Avantageuse, valeur, voilà qui fait dresser notre oreille d’homo mercantilis (humain de l'ère du Tout-Marché).
L’orgueil est ici défini comme une capitalisation psychique.
Un solde positif pour l'ego dans l’opération du commerce relationnel.
Aux dépens de la considération due à autrui : dans ce commerce-là aussi, il ne peut être question de simple équilibre et de réciprocité, il s’agit de gagner, de retirer un profit.
Le gain narcissique de l’orgueil se fait au détriment de l’autre, comme si l’on ne pouvait augmenter sa part de marché qu’en absorbant la concurrence. Et nous voici une fois de plus ramenés à la figure fantasmatique du dieu de Caïn, dont la faveur a pour envers l’exclusion.
Il faut ajouter à cela les implications du mot exagérée : l’auto évaluation met en jeu la spéculation.
L’orgueil fait monter artificiellement le cours de l’action Ego, ce qui permettra de réaliser les opérations les plus avantageuses sur le marché boursier qui cote les différents narcissismes.
Robert poursuit avec une citation. Il faut définir l’orgueil une passion qui fait que de tout ce qui est au monde on n’estime que soi. La Bruyère (eh oui).
Élégance et concision de la langue classique, dont l’à-plat fait d’autant plus ressortir l’intense saturation de la couleur passionnelle. Pour Labru, l’orgueil n’est pas un capitalisme, c’est un totalitarisme.
Vision logique sous le règne de Loulou Soleil.
Antonymes (poursuit Robert) : modestie, simplicité, humilité, bassesse, honte.
Les trois premiers mettent en évidence la parenté de l’orgueil avec l’hybris de la mythologie. Outrepasser les limites de sa condition humaine, déserter sa place assignée dans l’ordre cosmique, entrer en concurrence avec les dieux.

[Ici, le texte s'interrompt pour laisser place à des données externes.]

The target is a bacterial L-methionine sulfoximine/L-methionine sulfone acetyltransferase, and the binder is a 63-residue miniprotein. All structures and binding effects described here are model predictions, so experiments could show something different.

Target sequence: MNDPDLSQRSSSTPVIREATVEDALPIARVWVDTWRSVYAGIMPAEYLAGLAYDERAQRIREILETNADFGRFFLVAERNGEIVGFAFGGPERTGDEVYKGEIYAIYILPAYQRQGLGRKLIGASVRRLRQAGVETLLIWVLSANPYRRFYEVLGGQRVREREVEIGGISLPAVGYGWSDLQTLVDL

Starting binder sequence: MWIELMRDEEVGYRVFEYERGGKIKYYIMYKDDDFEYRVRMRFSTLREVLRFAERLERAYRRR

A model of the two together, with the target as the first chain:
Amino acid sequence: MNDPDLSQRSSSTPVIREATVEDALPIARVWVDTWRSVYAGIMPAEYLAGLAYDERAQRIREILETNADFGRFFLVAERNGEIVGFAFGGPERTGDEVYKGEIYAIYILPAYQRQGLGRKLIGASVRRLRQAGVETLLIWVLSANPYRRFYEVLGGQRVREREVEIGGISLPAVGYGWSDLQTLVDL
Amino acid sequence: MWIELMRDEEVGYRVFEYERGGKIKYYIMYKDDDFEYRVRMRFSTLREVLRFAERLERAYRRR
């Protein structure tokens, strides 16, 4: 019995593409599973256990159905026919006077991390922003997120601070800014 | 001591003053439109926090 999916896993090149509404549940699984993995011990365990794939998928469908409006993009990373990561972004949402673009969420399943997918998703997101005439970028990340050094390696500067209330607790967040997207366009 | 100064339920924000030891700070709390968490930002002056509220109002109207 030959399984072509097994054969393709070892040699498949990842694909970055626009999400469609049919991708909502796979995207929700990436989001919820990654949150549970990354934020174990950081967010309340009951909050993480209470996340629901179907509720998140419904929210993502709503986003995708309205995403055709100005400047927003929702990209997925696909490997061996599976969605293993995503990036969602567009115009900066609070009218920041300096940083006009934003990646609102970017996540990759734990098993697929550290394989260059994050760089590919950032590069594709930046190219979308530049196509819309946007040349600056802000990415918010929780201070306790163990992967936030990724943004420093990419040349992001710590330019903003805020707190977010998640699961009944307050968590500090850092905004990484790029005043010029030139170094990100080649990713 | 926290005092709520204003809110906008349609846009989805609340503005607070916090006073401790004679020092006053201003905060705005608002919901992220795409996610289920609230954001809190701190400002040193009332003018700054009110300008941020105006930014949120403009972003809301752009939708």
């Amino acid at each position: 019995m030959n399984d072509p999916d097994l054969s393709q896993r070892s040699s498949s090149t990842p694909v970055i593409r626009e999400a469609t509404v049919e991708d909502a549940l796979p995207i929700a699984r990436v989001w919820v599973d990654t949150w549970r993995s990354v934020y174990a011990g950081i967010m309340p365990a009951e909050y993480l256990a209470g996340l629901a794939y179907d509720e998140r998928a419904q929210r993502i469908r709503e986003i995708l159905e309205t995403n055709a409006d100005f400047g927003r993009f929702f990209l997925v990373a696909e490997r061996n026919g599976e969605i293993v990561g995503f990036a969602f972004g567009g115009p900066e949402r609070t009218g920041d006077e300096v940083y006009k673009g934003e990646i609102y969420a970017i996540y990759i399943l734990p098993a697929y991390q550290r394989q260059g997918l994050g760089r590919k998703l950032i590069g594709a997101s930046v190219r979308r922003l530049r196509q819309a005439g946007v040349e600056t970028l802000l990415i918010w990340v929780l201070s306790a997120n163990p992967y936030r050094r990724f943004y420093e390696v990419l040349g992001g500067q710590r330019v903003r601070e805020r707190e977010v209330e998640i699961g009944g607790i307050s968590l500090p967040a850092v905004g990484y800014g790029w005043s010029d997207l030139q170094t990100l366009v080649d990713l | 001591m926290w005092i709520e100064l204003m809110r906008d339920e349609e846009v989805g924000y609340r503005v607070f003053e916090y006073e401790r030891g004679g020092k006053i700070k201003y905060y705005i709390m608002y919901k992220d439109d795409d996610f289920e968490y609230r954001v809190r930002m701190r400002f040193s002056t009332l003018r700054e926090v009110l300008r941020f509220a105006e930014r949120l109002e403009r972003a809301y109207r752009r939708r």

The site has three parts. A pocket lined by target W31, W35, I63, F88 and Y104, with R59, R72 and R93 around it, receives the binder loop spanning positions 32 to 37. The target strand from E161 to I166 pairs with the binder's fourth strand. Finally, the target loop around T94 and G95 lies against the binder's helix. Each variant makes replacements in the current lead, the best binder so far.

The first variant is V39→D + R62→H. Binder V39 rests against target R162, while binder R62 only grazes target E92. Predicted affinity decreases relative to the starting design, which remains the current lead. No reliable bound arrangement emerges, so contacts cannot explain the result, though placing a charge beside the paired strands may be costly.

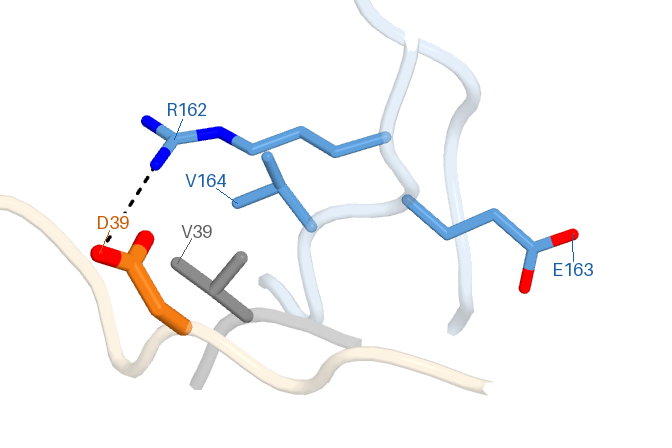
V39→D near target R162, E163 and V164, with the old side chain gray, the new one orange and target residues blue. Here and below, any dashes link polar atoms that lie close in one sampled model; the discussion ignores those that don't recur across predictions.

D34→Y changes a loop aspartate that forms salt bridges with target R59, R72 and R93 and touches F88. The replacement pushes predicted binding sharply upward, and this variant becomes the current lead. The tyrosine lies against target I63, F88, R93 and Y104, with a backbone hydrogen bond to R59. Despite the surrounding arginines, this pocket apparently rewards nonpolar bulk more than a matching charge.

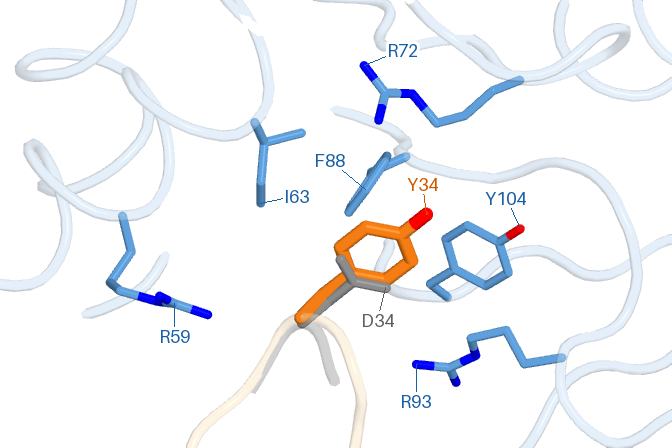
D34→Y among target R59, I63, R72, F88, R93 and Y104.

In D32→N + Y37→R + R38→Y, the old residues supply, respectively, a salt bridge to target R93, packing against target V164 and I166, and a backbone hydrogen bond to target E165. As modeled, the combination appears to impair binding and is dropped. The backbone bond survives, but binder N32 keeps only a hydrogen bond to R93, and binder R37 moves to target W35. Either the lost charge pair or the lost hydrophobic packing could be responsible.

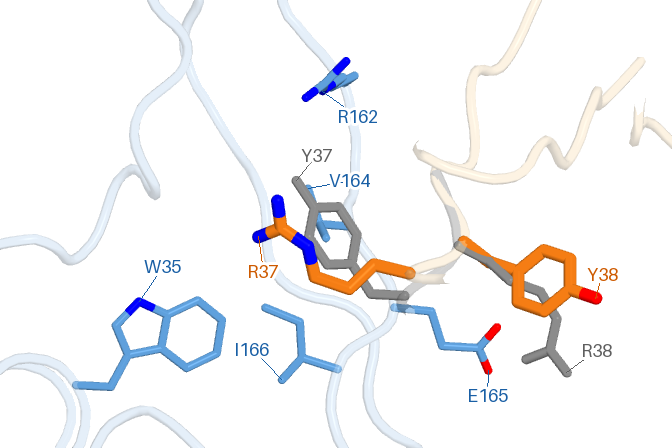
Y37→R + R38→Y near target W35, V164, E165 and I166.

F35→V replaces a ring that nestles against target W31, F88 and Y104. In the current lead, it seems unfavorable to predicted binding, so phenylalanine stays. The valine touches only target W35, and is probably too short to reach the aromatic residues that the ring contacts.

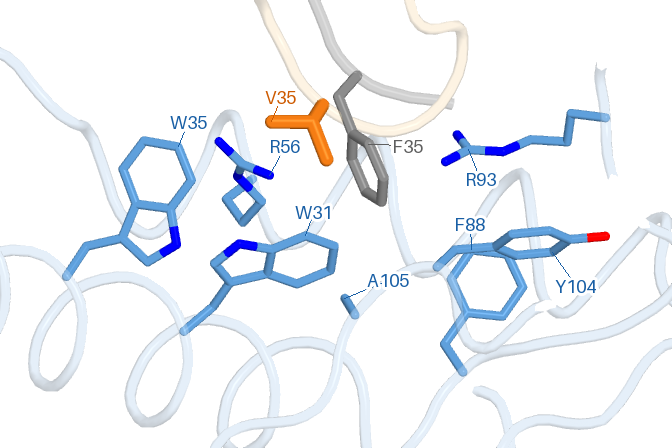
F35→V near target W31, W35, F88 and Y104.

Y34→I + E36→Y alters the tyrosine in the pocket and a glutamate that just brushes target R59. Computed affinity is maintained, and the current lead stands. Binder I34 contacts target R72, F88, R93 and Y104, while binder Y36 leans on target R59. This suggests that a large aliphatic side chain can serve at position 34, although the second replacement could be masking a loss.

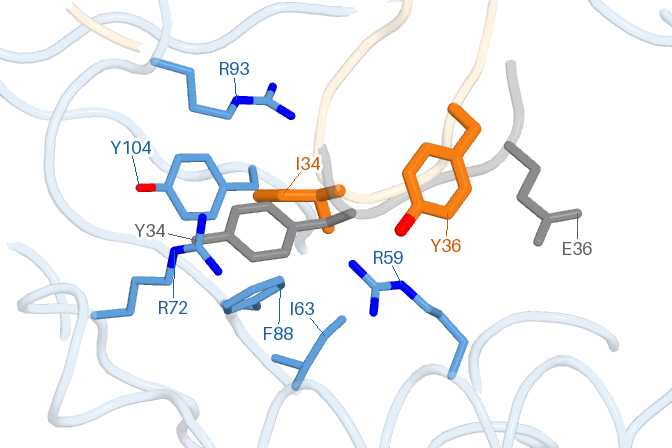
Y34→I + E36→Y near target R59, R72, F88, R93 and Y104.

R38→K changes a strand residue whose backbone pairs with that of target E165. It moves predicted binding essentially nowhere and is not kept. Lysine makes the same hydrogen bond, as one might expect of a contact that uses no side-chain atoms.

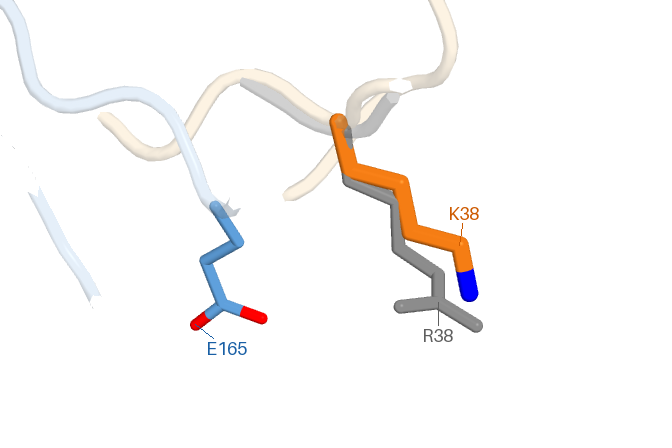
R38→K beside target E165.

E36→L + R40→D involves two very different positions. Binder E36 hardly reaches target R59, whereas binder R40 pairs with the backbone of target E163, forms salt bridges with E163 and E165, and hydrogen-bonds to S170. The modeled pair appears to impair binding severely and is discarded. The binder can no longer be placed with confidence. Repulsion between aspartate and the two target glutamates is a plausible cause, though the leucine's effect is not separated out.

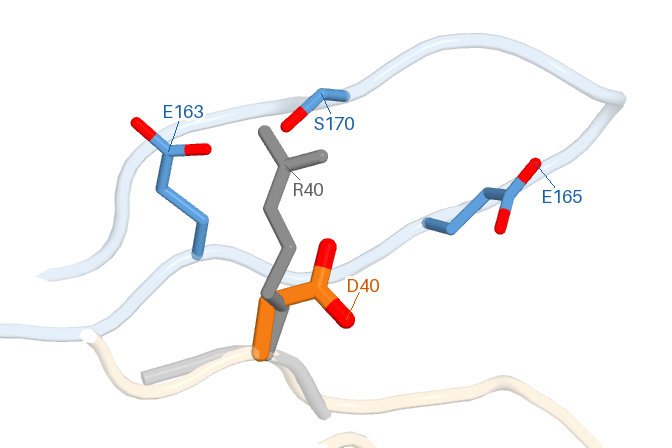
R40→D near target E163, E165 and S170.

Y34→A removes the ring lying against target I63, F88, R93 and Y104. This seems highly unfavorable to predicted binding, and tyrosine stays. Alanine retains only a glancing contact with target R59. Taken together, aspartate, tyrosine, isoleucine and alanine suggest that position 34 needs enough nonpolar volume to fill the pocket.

Au contraire, modestie = s’en tenir à sa mesure, simplicité = ne pas chercher à en rajouter, humilité = adhérer à sa condition proprement terrienne.
Bassesse permet de concéder à l'orgueil une coloration potentiellement positive. Une haute opinion de soi peut induire un comportement qui n’y fasse pas déroger.
Ne pas s’abaisser à ce qui n’est pas digne de soi.
Honte, expression d’une blessure narcissique ouvrant au ressentiment, laisse entendre que l’orgueil, inversement, peut être un réparateur de narcissisme positif, une assise de l’ego.
L'occasion de quitter ici la disgrâce et ses tristesses pour entrer dans le domaine spinoziste de l'acquiescentia in se ipso : une paisible adhésion à soi.
Je suis qui je suis, tout simplement.